§ What the task requires
Leave the pictures aside. Retype exactly the lines from the top of the data below through the one holding "Prediction: It ranks".

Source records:
•••••

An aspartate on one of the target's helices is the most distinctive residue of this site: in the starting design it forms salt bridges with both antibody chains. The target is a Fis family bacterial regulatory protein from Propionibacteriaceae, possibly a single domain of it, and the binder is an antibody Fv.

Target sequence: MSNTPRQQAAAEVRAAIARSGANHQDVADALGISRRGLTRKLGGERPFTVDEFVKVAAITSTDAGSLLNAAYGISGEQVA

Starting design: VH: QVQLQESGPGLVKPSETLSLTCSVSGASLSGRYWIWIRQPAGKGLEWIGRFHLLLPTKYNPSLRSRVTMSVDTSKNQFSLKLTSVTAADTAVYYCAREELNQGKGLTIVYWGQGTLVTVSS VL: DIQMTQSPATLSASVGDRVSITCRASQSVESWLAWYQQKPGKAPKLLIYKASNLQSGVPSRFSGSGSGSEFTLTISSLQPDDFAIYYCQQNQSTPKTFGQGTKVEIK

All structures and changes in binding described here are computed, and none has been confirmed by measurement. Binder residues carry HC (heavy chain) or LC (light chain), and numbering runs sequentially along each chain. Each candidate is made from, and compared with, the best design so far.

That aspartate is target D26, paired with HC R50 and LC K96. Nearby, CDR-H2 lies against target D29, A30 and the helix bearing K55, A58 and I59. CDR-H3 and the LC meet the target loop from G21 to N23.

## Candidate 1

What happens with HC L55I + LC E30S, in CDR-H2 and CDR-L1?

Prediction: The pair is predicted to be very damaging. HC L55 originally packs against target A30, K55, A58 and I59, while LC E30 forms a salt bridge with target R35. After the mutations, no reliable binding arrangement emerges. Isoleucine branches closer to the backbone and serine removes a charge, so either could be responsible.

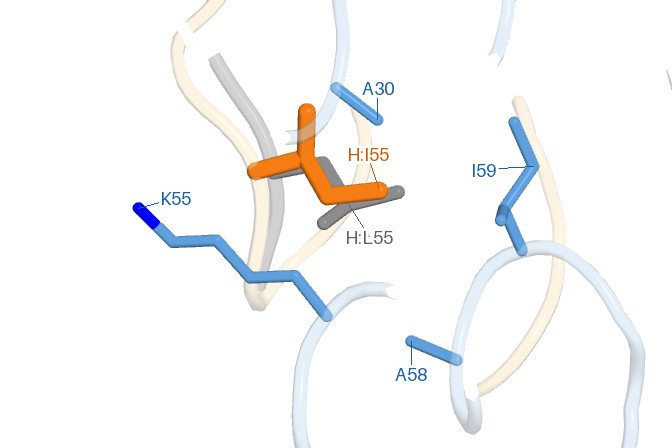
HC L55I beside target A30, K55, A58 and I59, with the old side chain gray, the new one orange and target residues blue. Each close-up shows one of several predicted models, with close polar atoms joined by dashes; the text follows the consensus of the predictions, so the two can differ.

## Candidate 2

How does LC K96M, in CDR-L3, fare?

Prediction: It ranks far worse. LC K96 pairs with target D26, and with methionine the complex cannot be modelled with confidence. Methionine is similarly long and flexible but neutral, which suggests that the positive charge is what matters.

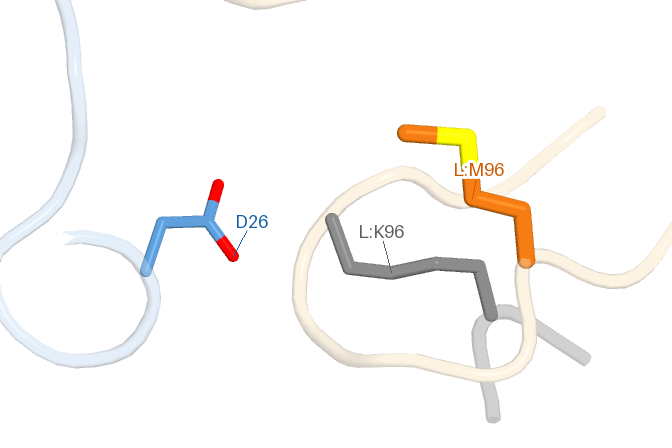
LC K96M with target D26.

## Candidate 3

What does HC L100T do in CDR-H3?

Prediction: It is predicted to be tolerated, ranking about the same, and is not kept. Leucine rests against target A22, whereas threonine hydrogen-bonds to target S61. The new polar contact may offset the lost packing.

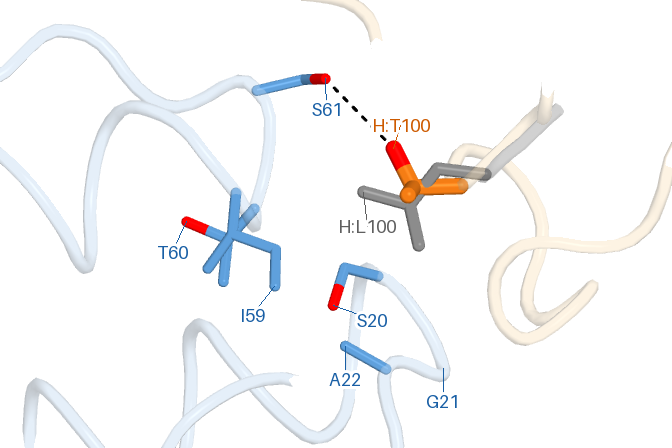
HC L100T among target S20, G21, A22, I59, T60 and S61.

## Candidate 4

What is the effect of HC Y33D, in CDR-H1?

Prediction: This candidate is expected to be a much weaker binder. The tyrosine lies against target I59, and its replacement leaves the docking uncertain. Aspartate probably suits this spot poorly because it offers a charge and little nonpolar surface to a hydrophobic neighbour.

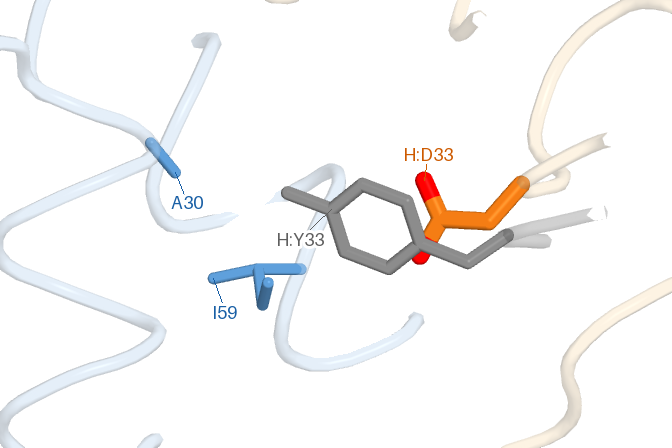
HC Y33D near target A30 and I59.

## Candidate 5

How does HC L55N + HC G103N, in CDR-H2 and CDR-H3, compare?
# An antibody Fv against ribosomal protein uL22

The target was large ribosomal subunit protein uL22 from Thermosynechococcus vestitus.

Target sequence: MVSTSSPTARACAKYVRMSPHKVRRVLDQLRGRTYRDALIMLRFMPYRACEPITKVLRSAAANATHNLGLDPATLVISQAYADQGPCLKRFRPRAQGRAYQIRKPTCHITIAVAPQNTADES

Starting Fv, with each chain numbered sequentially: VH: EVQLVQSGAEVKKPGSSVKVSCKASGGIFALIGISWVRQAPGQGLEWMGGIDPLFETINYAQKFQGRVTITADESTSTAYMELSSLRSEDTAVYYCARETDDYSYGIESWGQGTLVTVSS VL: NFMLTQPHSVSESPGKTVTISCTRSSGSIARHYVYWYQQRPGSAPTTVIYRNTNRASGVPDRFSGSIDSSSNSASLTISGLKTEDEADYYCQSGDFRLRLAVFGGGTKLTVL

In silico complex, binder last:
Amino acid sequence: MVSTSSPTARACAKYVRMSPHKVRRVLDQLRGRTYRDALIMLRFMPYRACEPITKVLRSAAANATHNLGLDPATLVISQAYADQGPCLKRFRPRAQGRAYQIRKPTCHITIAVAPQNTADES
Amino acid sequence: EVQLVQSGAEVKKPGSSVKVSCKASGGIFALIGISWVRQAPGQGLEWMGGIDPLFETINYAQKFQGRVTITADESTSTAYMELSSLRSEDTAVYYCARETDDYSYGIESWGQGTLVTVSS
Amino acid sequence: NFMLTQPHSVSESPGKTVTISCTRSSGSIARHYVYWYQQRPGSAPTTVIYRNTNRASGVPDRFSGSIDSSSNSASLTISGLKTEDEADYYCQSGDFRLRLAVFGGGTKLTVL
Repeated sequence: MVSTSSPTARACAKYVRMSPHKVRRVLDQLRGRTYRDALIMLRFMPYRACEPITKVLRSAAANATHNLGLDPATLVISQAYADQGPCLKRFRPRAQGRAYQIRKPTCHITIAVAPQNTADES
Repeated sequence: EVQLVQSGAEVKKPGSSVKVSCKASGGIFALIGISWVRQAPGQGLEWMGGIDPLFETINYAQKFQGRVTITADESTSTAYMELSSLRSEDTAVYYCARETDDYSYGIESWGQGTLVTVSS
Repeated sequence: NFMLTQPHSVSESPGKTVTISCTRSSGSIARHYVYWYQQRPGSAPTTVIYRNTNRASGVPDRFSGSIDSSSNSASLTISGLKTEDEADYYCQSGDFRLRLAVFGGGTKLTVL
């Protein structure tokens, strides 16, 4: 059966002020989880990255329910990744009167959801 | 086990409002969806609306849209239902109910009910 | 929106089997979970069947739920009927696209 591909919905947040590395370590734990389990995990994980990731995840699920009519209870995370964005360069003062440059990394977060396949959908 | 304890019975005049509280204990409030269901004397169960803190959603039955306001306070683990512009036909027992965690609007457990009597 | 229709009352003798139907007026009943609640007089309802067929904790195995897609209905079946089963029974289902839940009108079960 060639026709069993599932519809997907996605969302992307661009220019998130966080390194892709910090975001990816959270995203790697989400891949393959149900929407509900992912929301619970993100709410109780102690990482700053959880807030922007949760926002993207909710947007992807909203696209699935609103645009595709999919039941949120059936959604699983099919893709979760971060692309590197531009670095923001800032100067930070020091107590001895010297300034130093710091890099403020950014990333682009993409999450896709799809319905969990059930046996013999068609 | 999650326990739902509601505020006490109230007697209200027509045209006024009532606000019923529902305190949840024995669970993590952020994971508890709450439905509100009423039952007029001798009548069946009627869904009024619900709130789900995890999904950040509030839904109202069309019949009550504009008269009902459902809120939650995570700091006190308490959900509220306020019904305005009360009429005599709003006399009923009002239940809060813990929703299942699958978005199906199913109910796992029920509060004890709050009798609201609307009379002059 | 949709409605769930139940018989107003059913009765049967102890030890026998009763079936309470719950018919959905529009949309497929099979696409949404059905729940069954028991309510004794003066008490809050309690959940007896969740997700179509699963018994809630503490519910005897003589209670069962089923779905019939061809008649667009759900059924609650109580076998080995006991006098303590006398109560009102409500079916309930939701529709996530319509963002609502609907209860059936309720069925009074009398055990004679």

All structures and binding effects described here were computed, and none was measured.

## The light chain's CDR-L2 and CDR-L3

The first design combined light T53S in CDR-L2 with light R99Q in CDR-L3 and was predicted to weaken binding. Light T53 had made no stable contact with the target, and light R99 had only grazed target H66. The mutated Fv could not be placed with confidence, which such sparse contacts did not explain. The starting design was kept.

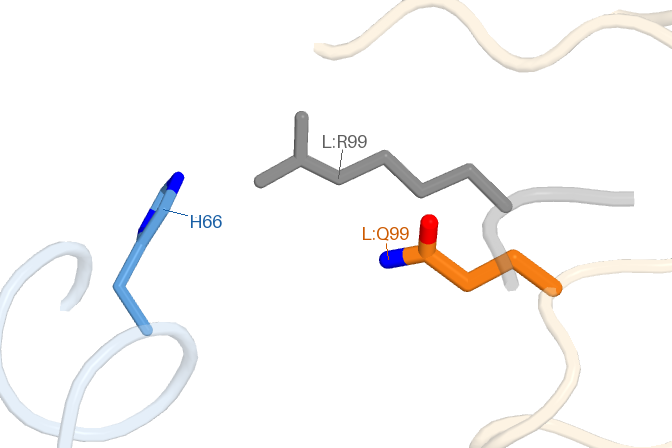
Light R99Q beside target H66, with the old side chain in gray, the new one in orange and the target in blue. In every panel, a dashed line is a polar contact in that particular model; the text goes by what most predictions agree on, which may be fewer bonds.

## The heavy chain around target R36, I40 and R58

•••••

§ Exercise result
An aspartate on one of the target's helices is the most distinctive residue of this site: in the starting design it forms salt bridges with both antibody chains. The target is a Fis family bacterial regulatory protein from Propionibacteriaceae, possibly a single domain of it, and the binder is an antibody Fv.

Target sequence: MSNTPRQQAAAEVRAAIARSGANHQDVADALGISRRGLTRKLGGERPFTVDEFVKVAAITSTDAGSLLNAAYGISGEQVA

Starting design: VH: QVQLQESGPGLVKPSETLSLTCSVSGASLSGRYWIWIRQPAGKGLEWIGRFHLLLPTKYNPSLRSRVTMSVDTSKNQFSLKLTSVTAADTAVYYCAREELNQGKGLTIVYWGQGTLVTVSS VL: DIQMTQSPATLSASVGDRVSITCRASQSVESWLAWYQQKPGKAPKLLIYKASNLQSGVPSRFSGSGSGSEFTLTISSLQPDDFAIYYCQQNQSTPKTFGQGTKVEIK

All structures and changes in binding described here are computed, and none has been confirmed by measurement. Binder residues carry HC (heavy chain) or LC (light chain), and numbering runs sequentially along each chain. Each candidate is made from, and compared with, the best design so far.

That aspartate is target D26, paired with HC R50 and LC K96. Nearby, CDR-H2 lies against target D29, A30 and the helix bearing K55, A58 and I59. CDR-H3 and the LC meet the target loop from G21 to N23.

## Candidate 1

What happens with HC L55I + LC E30S, in CDR-H2 and CDR-L1?

Prediction: The pair is predicted to be very damaging. HC L55 originally packs against target A30, K55, A58 and I59, while LC E30 forms a salt bridge with target R35. After the mutations, no reliable binding arrangement emerges. Isoleucine branches closer to the backbone and serine removes a charge, so either could be responsible.

HC L55I beside target A30, K55, A58 and I59, with the old side chain gray, the new one orange and target residues blue. Each close-up shows one of several predicted models, with close polar atoms joined by dashes; the text follows the consensus of the predictions, so the two can differ.

## Candidate 2

How does LC K96M, in CDR-L3, fare?

Prediction: It ranks far worse. LC K96 pairs with target D26, and with methionine the complex cannot be modelled with confidence. Methionine is similarly long and flexible but neutral, which suggests that the positive charge is what matters.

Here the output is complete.